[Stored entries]

**********

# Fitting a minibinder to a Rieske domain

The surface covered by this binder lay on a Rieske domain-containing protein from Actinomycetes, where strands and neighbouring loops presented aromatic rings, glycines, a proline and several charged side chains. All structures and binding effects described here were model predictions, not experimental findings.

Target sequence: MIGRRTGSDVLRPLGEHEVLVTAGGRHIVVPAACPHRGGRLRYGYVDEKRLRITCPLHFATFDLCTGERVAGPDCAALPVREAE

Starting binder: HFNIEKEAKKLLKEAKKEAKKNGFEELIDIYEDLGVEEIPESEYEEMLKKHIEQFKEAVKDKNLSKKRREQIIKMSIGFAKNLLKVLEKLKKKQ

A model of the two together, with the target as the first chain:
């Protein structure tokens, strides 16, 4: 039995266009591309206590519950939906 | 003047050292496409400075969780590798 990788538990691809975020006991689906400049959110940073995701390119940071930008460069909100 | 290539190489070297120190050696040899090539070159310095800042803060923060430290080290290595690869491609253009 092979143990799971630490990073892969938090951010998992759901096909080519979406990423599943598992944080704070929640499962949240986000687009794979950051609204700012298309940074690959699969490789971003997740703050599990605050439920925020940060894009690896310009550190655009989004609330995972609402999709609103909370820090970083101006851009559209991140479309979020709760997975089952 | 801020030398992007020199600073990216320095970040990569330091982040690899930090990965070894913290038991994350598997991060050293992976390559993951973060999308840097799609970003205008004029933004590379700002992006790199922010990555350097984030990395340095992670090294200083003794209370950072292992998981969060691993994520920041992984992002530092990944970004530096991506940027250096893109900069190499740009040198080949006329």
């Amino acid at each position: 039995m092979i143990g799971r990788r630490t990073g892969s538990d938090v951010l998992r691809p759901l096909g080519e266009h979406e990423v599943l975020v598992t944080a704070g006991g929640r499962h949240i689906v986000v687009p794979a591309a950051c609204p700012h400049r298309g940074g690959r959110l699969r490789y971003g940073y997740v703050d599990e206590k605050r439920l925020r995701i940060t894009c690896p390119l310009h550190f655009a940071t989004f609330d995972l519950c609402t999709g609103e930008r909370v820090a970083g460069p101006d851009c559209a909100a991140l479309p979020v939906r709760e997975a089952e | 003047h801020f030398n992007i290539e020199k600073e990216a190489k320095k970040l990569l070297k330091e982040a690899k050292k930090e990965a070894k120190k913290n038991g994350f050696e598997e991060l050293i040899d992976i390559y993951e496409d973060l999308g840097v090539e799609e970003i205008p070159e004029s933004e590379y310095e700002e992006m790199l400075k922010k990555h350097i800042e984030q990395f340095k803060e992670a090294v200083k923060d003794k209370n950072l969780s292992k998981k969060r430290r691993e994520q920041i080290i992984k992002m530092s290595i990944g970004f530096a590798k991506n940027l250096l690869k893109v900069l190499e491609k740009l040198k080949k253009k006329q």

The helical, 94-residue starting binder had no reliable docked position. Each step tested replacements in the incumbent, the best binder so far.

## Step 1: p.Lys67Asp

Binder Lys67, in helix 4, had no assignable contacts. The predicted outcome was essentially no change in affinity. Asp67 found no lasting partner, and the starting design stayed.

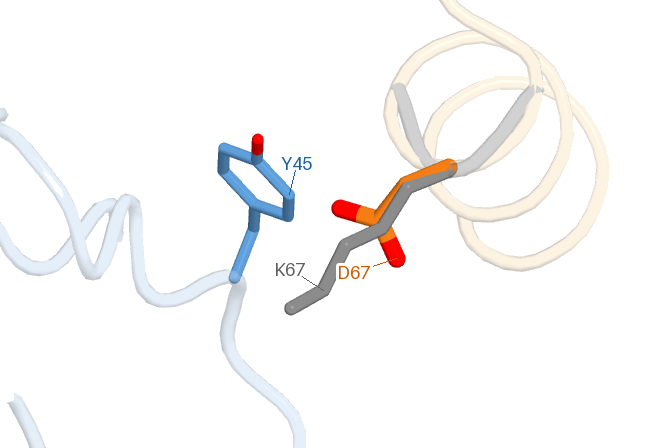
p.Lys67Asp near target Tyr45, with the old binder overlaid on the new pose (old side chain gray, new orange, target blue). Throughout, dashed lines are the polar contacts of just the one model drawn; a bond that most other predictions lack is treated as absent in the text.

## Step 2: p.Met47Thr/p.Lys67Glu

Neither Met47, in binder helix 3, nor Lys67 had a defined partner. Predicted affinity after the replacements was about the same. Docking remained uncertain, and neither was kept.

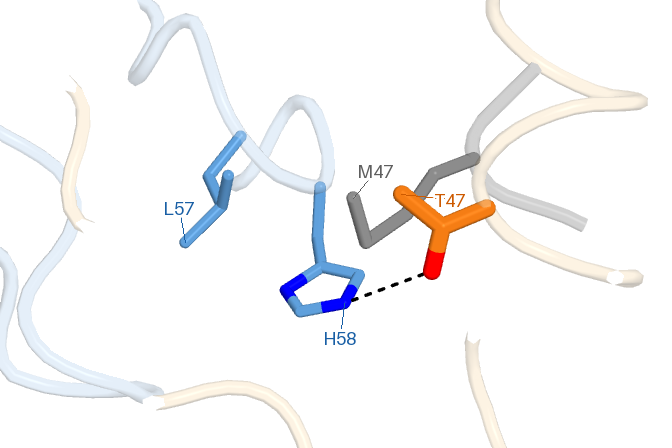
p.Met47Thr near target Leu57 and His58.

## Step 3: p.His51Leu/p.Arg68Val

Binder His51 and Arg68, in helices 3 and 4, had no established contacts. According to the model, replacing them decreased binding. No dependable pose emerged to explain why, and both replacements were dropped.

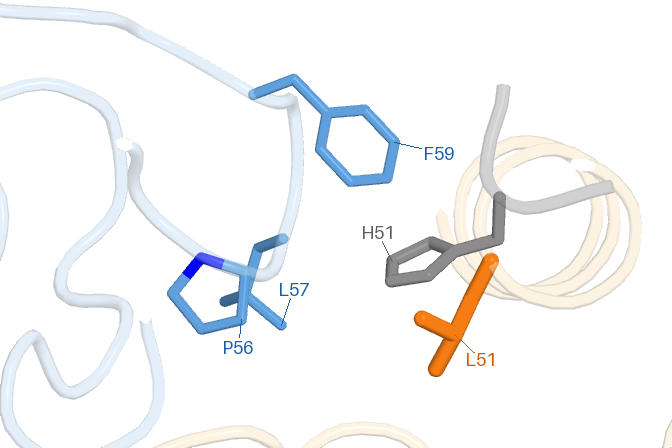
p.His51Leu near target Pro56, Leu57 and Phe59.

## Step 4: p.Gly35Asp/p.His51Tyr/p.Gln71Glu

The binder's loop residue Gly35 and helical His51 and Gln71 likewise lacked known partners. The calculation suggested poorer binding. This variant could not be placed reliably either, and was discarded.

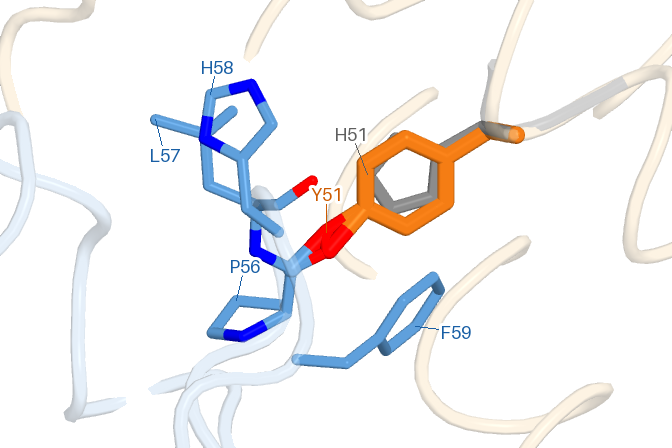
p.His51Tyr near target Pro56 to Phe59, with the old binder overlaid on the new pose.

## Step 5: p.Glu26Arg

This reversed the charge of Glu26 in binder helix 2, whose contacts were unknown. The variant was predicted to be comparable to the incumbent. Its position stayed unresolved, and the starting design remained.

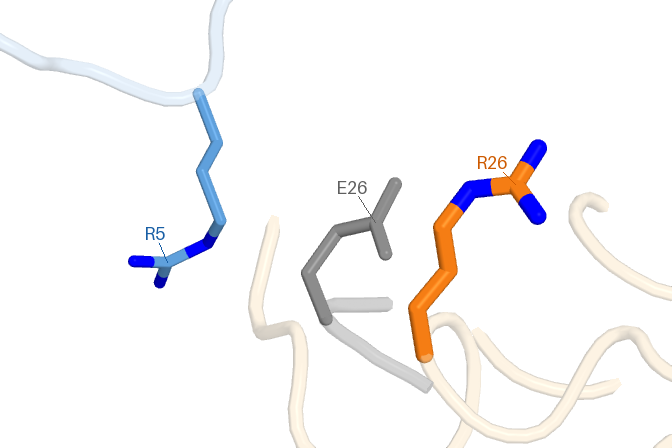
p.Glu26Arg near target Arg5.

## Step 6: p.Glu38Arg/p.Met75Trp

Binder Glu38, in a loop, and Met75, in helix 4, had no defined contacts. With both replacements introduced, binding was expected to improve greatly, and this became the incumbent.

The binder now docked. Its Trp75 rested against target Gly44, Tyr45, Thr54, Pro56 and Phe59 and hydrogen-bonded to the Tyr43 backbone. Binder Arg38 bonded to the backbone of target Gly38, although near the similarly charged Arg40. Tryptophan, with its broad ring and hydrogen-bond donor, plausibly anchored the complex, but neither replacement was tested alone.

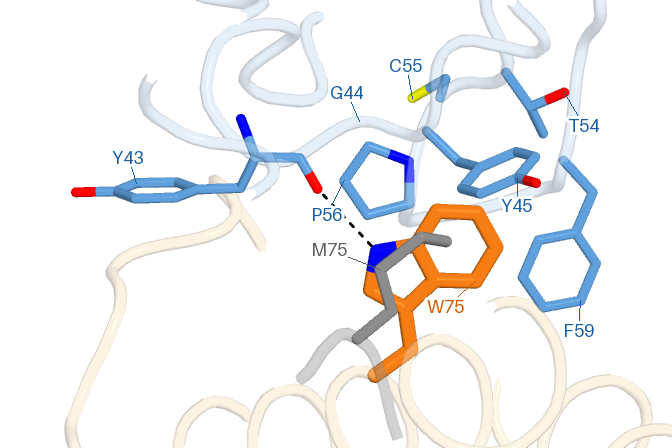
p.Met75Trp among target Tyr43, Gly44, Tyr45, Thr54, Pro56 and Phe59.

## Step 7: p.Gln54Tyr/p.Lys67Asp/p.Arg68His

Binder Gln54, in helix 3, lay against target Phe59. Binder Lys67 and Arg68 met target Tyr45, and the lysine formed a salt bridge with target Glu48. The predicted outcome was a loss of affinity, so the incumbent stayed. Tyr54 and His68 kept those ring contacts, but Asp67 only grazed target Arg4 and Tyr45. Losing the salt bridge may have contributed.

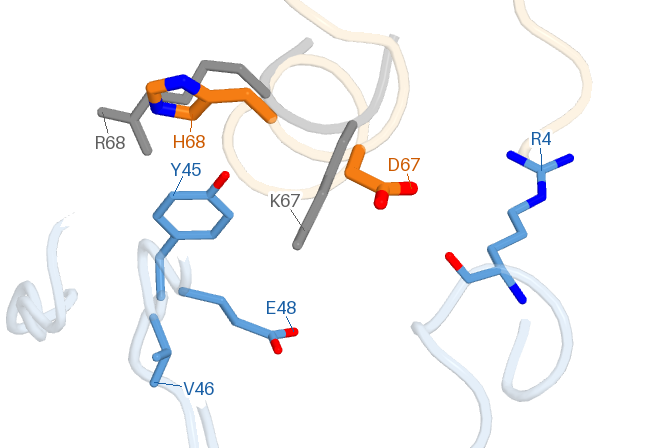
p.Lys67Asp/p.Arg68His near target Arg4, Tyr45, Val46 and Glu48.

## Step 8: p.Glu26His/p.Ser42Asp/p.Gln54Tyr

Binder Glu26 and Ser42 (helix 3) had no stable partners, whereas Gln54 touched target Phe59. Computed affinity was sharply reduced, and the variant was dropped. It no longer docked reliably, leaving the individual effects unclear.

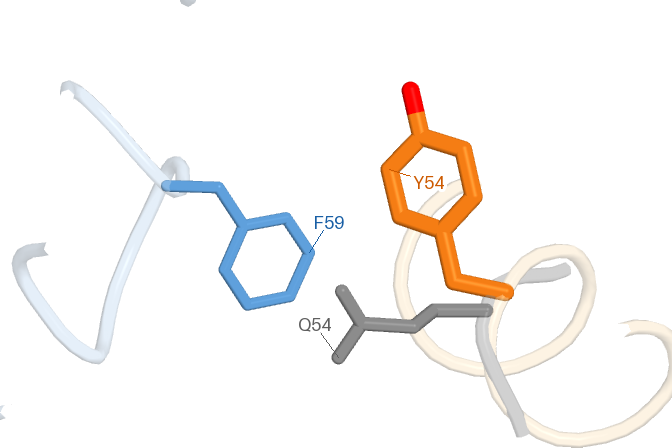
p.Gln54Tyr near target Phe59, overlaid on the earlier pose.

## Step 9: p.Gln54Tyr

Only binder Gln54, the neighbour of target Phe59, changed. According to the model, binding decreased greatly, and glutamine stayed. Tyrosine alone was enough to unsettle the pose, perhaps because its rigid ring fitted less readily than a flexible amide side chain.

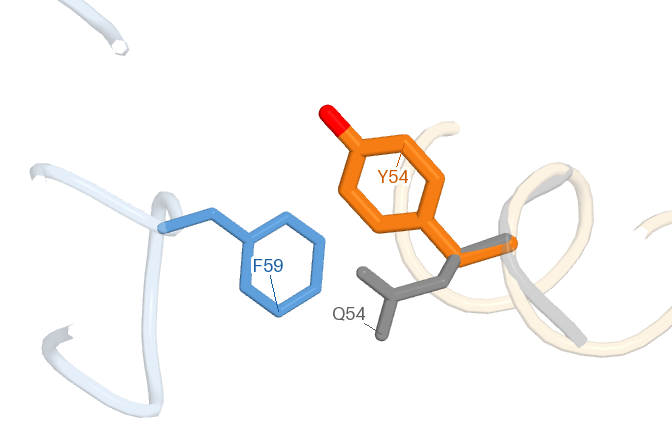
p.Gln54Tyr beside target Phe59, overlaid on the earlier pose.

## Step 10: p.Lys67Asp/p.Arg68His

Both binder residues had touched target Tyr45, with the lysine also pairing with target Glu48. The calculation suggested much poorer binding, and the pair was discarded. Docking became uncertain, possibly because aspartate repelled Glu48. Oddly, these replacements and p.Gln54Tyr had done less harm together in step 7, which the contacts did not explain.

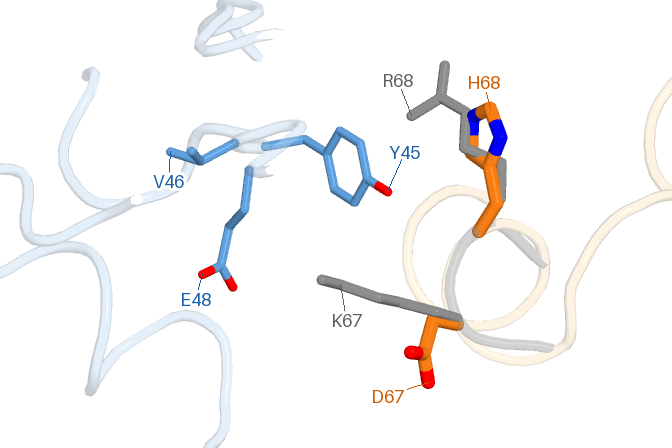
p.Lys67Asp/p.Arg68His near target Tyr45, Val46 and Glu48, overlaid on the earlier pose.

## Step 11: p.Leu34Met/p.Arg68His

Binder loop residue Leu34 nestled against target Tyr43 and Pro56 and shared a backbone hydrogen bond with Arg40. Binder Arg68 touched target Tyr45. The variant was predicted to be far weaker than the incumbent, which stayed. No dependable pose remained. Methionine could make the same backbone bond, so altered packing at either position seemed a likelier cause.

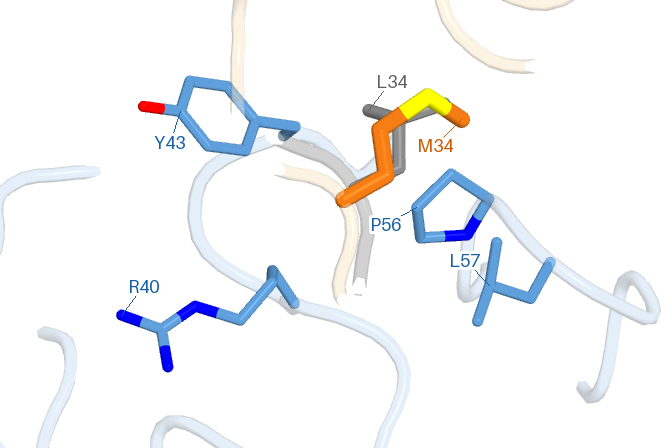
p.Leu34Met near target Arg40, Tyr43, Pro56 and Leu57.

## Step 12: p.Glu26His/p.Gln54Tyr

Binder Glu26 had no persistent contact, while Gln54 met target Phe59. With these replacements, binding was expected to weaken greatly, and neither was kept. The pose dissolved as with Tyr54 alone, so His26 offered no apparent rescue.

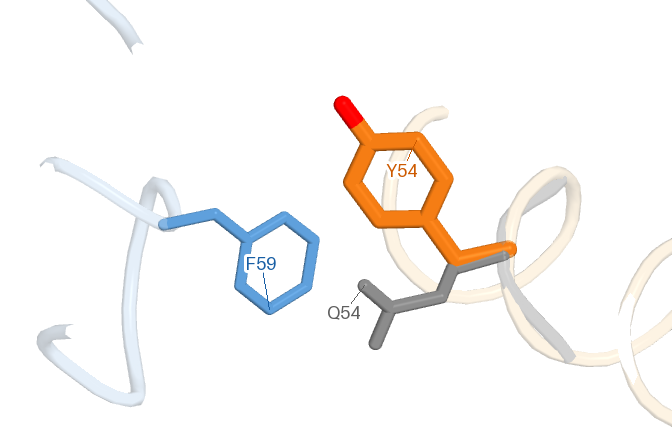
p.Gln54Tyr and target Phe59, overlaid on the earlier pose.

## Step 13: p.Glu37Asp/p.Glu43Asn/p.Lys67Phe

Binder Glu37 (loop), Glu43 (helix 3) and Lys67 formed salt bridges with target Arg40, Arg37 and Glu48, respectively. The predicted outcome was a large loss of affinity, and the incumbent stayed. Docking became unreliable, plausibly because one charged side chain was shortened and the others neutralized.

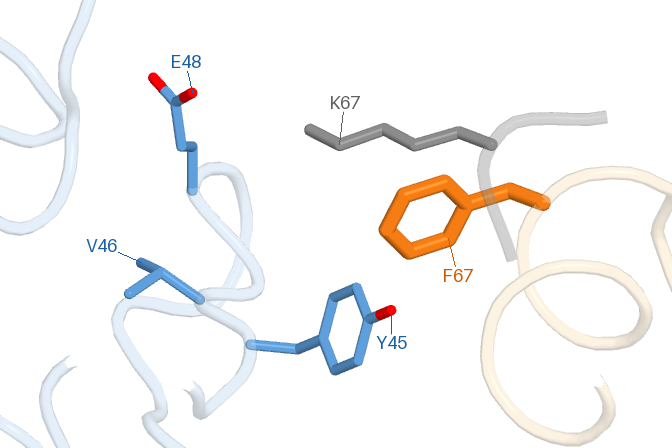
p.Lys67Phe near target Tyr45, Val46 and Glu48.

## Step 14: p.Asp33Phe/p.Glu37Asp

**********

* _WORK ITEM_: None of the pictures belong in the result. Print exactly the lines from the one containing "p.Gln54Tyr and target" through the final line of the entries.

* _WRITTEN RESPONSE_:
p.Gln54Tyr and target Phe59, overlaid on the earlier pose.

## Step 13: p.Glu37Asp/p.Glu43Asn/p.Lys67Phe

Binder Glu37 (loop), Glu43 (helix 3) and Lys67 formed salt bridges with target Arg40, Arg37 and Glu48, respectively. The predicted outcome was a large loss of affinity, and the incumbent stayed. Docking became unreliable, plausibly because one charged side chain was shortened and the others neutralized.

p.Lys67Phe near target Tyr45, Val46 and Glu48.

## Step 14: p.Asp33Phe/p.Glu37Asp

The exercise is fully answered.